Physical and mechanical properties of rocks before, during and after a quake will be measured
What kind of physical and chemical changes take place in the earth's crust during an earthquake? How does the temperature change and will there be some melting of the rock?
Answers to such fundamental questions are expected from the results of a unique Rs.300-crore project under which scientists will drill a seven-km deep borehole into an earthquake zone for an on-the-spot measurement of various physical and chemical changes.
Under the project — Deep Scientific Drilling into Earthquake zone of Koyna-Warna region (Maharashtra) — seismologists and other scientists from the National Geophysical Research Institute (CSIR-NGRI) plan to establish a deep borehole observatory in the seismically-active intra-plate fault zone in Koyna-Warna region.
Former NGRI Director and currently a member of the National Disaster Management Authority (NDMA), Prof. Harsh K. Gupta is the advisor of the project.
Continuous monitoring of this borehole at seven-km depth would enable measurement of physical and mechanical properties of rocks, hydrology, temperature and other parameters in the near-field of earthquakes before, during and after their occurrence.
“It is expected to lead to a better understanding of the mechanics of earthquake faulting and the physics of reservoir trigger mechanism” said the project leader, Dr. N. Purnachandra Rao.
He said the Koyna-Warna deep drill hole would be the first of its kind in the world to directly investigate earthquakes in a stable continental crust, unlike the deep borehole drilled on a plate boundary fault In San Andreas Fault in California.
Besides, that was up to a depth of three km, “whereas what we are going to get here is the representative earthquakes of the region within a depth of seven kilometres,” Dr. Rao added.
Pointing out that Koyna-Warna region was known for Reservoir Triggered Seismicity (RTS), he said that triggered earthquakes have been occurring regularly in an area of 20 x 30 sq.km ever since the impounding in Koyna reservoir in 1962. While the largest earthquake in that region was of 6.3 magnitude on Richter scale, hundreds of others of varying magnitude have been recorded.
“Since there is no other source of seismic activity within 50 km of the Koyna-Warna region, it forms an excellent natural laboratory for earthquake studies,” Dr. Rao said.
Explaining the importance of the project, he said so far scientists have been drawing indirect inference from measurements on the surface of the earth. “We have been measuring from the surface and trying to understand what is happening inside. But now we will measure right at the spot.”
This would be extremely valuable knowledge for whole world and has the potential to facilitate earthquake forecasts in future.
A seismic network of 15 sensors operating in the region for the last six years helped the scientists to precisely locate the area where the earthquakes are occurring.

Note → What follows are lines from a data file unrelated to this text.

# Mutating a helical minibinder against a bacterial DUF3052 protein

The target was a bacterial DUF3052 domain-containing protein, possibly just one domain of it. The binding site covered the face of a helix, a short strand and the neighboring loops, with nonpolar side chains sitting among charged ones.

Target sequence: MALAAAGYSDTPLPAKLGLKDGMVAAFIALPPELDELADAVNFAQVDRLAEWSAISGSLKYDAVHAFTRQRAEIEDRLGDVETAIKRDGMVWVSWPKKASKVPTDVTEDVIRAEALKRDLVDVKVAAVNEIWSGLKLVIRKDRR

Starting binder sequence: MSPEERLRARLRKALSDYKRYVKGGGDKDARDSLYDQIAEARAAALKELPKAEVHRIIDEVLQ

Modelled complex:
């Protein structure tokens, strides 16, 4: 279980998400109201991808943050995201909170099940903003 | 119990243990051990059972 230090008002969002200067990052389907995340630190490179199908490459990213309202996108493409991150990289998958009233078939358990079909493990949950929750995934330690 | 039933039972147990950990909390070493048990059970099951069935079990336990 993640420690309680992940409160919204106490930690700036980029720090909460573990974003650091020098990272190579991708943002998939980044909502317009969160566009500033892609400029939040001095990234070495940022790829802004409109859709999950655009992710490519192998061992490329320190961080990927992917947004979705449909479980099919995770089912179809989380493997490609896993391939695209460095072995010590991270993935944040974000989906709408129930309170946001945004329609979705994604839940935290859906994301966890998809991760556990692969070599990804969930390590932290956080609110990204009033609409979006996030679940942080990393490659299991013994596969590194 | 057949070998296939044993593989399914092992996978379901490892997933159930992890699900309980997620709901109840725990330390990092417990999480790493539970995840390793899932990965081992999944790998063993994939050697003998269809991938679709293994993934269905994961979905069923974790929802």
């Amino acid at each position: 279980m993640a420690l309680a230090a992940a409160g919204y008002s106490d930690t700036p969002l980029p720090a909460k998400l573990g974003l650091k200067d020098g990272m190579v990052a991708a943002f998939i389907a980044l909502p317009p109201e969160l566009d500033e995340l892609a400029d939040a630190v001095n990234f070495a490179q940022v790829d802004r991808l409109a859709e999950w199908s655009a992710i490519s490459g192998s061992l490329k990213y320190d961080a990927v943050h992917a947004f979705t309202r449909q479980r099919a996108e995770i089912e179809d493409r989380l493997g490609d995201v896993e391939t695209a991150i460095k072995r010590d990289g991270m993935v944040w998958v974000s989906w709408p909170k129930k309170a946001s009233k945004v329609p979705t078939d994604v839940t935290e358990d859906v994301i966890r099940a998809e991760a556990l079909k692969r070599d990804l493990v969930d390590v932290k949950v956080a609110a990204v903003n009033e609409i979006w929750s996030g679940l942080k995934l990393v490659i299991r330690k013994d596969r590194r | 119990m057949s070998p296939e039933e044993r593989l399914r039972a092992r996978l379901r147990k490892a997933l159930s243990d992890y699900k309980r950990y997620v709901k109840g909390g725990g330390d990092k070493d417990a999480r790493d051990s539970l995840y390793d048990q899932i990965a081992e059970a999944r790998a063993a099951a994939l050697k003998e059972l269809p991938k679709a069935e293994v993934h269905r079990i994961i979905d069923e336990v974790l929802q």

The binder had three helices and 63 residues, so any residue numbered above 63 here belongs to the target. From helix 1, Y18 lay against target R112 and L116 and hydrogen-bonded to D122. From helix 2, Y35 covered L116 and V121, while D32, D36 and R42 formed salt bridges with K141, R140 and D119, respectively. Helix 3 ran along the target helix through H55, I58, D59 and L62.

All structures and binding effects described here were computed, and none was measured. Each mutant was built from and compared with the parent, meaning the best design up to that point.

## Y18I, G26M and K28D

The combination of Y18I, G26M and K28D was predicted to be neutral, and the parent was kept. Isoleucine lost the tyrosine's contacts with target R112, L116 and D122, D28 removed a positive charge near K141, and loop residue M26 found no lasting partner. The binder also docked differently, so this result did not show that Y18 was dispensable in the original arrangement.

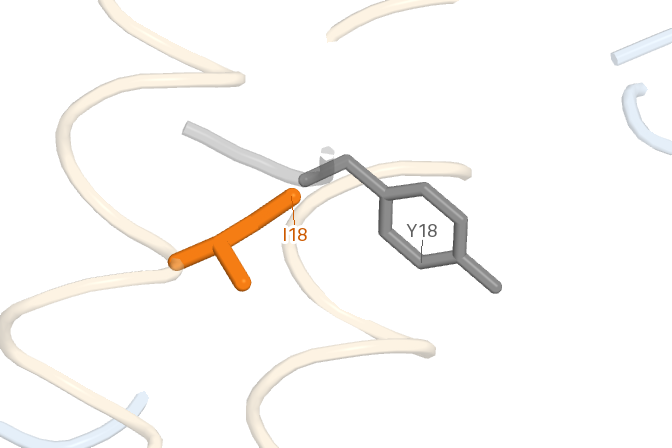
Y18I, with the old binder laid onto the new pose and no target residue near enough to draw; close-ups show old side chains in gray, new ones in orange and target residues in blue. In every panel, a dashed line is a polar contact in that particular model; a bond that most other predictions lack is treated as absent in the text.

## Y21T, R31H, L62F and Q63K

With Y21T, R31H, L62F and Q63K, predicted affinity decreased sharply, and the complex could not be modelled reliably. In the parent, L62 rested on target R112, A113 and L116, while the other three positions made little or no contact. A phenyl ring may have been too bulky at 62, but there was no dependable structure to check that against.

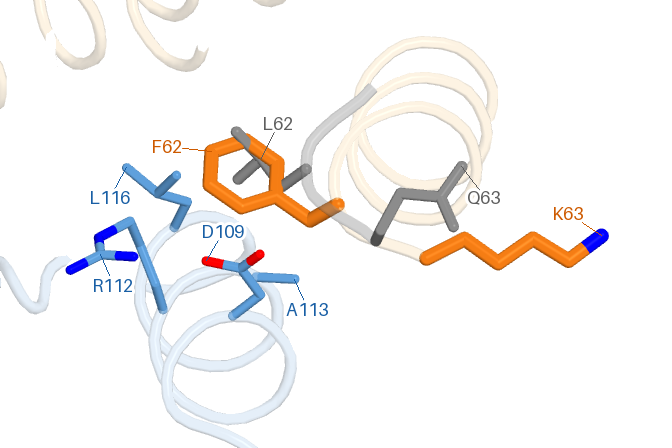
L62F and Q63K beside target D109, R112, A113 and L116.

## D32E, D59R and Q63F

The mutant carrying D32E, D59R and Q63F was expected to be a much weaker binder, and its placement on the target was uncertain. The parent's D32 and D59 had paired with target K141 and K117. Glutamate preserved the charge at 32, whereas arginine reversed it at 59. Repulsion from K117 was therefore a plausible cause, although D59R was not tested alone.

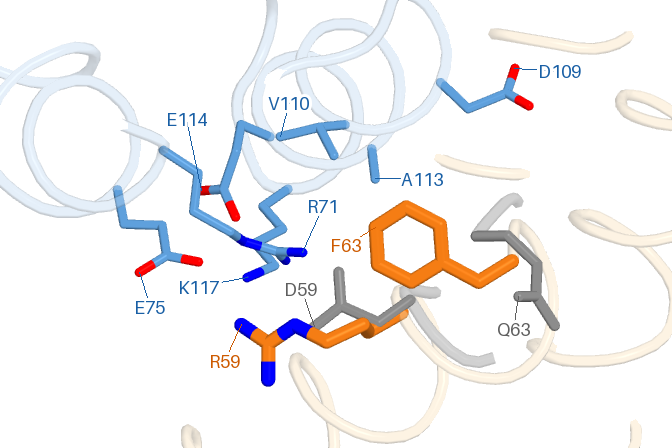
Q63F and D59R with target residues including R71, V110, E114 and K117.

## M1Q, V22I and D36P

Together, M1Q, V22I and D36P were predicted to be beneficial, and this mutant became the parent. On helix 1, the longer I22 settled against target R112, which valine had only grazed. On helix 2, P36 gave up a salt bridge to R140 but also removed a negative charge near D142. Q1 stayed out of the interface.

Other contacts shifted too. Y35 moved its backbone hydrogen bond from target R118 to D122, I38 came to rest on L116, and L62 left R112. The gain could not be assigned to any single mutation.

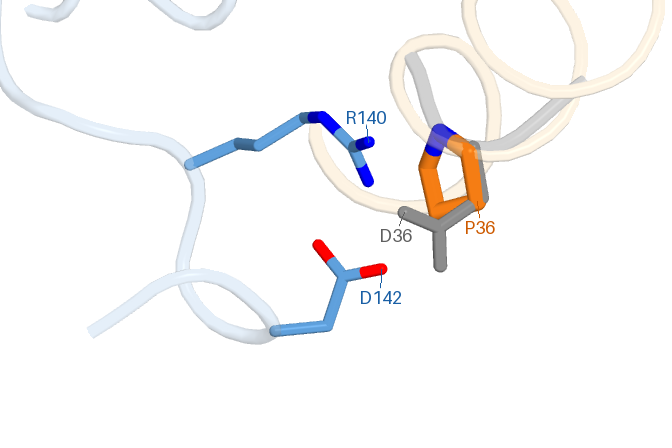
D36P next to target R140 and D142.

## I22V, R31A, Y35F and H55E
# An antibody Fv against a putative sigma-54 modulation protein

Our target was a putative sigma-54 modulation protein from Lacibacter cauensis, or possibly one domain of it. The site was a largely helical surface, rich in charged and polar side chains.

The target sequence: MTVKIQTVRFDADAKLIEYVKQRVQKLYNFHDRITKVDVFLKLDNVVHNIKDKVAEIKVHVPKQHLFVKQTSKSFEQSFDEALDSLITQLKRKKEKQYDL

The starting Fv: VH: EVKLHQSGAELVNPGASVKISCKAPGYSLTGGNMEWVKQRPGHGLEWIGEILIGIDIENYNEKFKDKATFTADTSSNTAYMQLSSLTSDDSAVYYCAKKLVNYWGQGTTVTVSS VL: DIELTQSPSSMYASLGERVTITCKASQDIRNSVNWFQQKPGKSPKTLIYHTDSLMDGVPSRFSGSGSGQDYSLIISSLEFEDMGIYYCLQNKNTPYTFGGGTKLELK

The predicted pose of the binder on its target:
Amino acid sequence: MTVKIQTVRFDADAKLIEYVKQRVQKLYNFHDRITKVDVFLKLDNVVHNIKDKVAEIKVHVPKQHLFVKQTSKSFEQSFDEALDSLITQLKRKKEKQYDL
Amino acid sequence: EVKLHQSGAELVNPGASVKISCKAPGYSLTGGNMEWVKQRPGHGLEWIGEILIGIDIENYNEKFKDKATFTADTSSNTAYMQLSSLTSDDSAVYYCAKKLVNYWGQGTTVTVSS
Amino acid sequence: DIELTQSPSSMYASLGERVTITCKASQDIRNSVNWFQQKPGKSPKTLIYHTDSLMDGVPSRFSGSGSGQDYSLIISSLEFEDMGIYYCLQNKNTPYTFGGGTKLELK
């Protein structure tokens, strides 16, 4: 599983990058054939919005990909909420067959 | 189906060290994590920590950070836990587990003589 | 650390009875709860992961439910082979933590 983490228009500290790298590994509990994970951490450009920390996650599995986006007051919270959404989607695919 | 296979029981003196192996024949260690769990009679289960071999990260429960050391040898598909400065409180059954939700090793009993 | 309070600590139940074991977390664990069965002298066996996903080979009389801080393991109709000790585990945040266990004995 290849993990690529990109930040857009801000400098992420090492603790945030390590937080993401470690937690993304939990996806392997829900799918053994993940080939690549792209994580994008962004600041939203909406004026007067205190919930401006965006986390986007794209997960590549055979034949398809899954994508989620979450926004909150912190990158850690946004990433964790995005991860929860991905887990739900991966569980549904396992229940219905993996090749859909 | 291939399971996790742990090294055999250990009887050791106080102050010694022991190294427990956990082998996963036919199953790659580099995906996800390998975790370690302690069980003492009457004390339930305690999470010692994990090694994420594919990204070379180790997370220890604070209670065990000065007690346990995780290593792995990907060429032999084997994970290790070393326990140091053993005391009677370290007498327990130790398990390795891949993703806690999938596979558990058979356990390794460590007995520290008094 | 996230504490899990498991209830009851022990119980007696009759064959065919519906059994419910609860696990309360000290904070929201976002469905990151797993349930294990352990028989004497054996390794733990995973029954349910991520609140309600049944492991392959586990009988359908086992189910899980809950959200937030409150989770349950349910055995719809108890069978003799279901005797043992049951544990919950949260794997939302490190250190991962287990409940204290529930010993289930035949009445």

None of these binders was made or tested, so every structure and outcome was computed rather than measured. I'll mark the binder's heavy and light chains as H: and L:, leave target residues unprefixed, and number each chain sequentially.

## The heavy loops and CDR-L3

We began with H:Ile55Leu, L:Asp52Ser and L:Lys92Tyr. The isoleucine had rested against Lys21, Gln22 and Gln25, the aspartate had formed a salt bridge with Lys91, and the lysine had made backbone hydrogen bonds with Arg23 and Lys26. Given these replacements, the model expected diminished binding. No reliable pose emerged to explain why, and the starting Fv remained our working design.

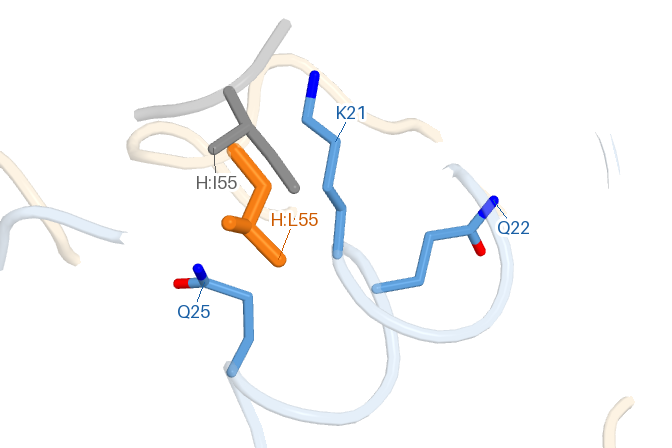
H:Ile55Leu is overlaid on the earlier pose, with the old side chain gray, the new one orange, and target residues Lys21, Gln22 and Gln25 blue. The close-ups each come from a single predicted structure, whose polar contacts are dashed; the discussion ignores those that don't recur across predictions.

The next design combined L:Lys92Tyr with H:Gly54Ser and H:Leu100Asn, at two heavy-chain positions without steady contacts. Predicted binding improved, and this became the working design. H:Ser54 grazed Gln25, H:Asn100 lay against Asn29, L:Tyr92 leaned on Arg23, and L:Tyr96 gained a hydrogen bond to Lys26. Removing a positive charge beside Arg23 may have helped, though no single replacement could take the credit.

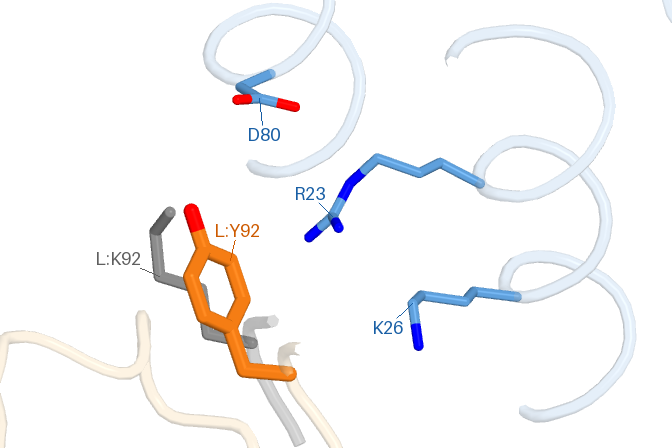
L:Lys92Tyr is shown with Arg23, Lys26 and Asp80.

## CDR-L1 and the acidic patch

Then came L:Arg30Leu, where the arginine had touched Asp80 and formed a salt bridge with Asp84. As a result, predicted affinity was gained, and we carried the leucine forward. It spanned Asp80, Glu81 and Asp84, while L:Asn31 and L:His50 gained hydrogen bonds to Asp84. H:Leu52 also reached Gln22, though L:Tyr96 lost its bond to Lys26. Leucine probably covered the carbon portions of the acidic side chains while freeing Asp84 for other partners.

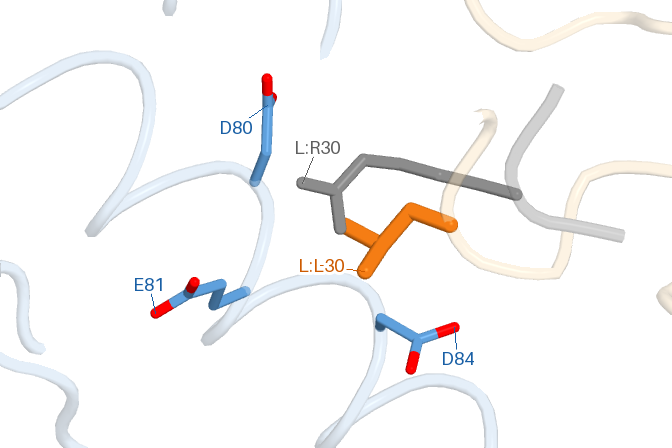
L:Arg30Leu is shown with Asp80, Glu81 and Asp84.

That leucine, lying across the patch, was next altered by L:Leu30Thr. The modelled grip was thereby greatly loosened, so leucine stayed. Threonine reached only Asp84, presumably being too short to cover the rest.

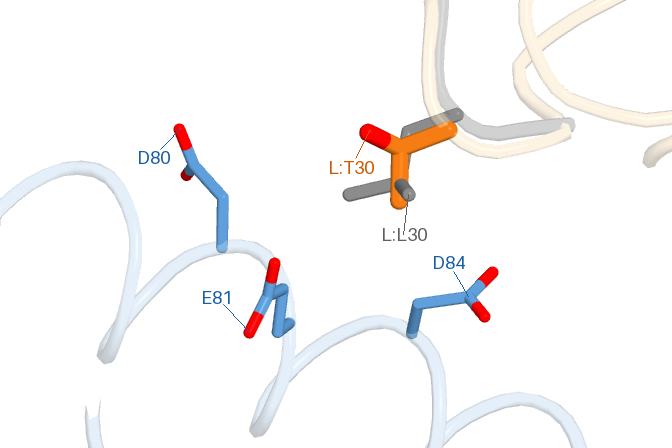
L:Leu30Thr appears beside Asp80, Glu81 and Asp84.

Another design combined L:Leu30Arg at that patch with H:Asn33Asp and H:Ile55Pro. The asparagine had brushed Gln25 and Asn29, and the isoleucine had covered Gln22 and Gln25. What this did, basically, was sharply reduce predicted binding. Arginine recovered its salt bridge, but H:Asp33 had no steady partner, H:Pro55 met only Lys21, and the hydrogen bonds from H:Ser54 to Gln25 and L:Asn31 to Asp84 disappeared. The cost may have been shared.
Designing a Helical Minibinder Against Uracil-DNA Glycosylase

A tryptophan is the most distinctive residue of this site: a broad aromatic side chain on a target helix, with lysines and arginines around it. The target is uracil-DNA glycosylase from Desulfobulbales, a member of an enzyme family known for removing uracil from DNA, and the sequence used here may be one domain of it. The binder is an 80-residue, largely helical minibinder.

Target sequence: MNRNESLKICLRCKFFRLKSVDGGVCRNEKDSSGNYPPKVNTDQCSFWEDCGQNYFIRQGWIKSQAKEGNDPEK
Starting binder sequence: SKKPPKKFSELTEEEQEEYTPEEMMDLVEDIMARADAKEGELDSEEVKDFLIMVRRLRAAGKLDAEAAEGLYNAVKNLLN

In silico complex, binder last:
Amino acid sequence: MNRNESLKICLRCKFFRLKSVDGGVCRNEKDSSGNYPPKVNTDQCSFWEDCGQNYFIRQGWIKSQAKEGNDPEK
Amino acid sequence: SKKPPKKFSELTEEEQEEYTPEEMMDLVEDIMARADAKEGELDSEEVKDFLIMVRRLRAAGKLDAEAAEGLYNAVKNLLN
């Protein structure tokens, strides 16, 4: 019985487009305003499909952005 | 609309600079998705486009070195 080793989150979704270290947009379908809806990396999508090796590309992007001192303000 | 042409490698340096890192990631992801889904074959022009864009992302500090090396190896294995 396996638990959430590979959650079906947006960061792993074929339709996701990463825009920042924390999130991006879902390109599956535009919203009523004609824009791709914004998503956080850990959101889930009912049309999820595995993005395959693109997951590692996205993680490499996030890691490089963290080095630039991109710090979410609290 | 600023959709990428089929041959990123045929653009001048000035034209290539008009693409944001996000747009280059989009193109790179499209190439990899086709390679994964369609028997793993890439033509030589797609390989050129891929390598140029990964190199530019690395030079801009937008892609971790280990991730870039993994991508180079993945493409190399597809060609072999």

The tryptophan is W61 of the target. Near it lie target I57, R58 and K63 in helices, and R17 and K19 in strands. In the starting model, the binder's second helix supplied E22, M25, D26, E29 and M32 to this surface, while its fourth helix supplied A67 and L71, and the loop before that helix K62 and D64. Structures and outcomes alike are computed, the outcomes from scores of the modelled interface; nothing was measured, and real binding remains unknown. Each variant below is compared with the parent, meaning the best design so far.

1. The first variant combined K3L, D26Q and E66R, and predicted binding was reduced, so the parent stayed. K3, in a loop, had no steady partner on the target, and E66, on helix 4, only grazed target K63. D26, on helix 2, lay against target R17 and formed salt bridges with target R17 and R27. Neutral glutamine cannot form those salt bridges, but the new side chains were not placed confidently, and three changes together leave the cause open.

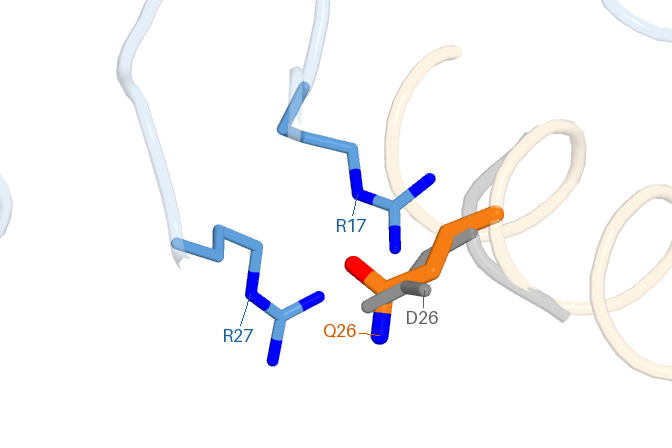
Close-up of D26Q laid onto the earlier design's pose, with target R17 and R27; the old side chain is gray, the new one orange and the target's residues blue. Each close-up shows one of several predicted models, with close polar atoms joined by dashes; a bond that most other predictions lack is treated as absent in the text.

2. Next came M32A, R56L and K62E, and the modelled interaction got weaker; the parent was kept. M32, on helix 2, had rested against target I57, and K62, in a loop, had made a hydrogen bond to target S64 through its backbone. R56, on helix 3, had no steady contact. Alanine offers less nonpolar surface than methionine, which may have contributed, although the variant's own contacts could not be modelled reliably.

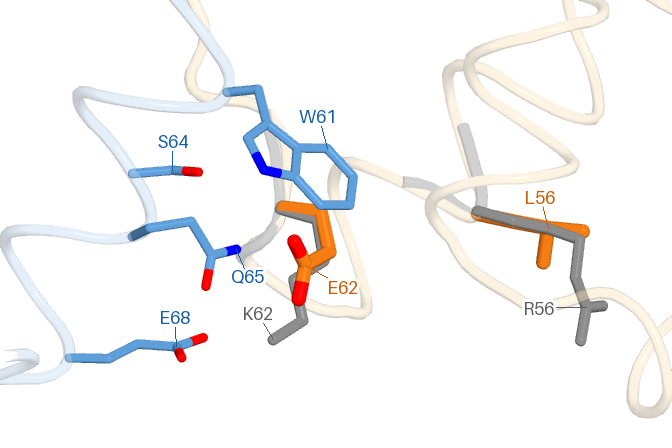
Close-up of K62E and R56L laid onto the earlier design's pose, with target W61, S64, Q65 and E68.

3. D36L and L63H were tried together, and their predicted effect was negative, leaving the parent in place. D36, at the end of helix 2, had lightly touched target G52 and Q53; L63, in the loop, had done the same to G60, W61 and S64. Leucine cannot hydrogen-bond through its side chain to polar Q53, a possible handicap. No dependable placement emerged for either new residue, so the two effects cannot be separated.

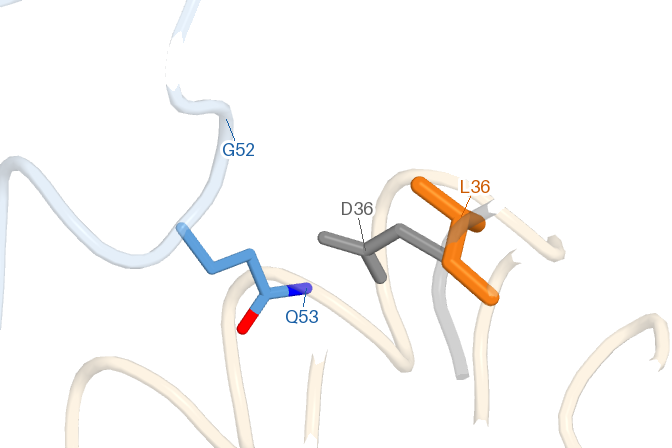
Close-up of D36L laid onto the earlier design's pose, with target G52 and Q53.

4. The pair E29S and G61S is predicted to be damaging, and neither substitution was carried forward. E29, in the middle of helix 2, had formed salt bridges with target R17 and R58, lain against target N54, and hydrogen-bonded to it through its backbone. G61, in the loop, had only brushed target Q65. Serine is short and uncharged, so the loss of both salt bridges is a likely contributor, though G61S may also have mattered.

“This would help us to plan the exact location for drilling”, Dr. Rao said. While earthquakes normally occur in the crust down to 35 km depth, the drilling could be done only up to a depth of 12 km with the present technology.
Dr. Rao said that most of the earthquakes in that region were occurring within seven km and there was no need to go beyond that depth. Besides, they would be drilling into hard granite rock and the cost of the drilling would go up exponentially as they go down further.
“We are not simply drilling up to seven km. It is going to be a permanent observatory and we will be monitoring for several years,” he said.
Koyna-Warna region was like a laboratory where earthquakes were constantly occurring within a shallow depth range. “It makes it feasible for drilling and setting up an observatory for earthquake studies,” he added.
Dr. Rao said NGRI would be installing seismometers, temperature loggers, strain meters (to measure deformities in the rock) and some instruments to measure physical parameters like density all along the borehole at different depths up to seven km.
He observed that in plate boundary zones where the earthquakes were usually extensive and deeper, it would be difficult to pinpoint an area for drilling.
In a bid to supplement these studies, a new institute, Seismological Research Laboratory was being established by the Ministry of Earth Sciences at Karad, Maharashtra. It is planned to develop into a centre of excellence in earthquake and related studies.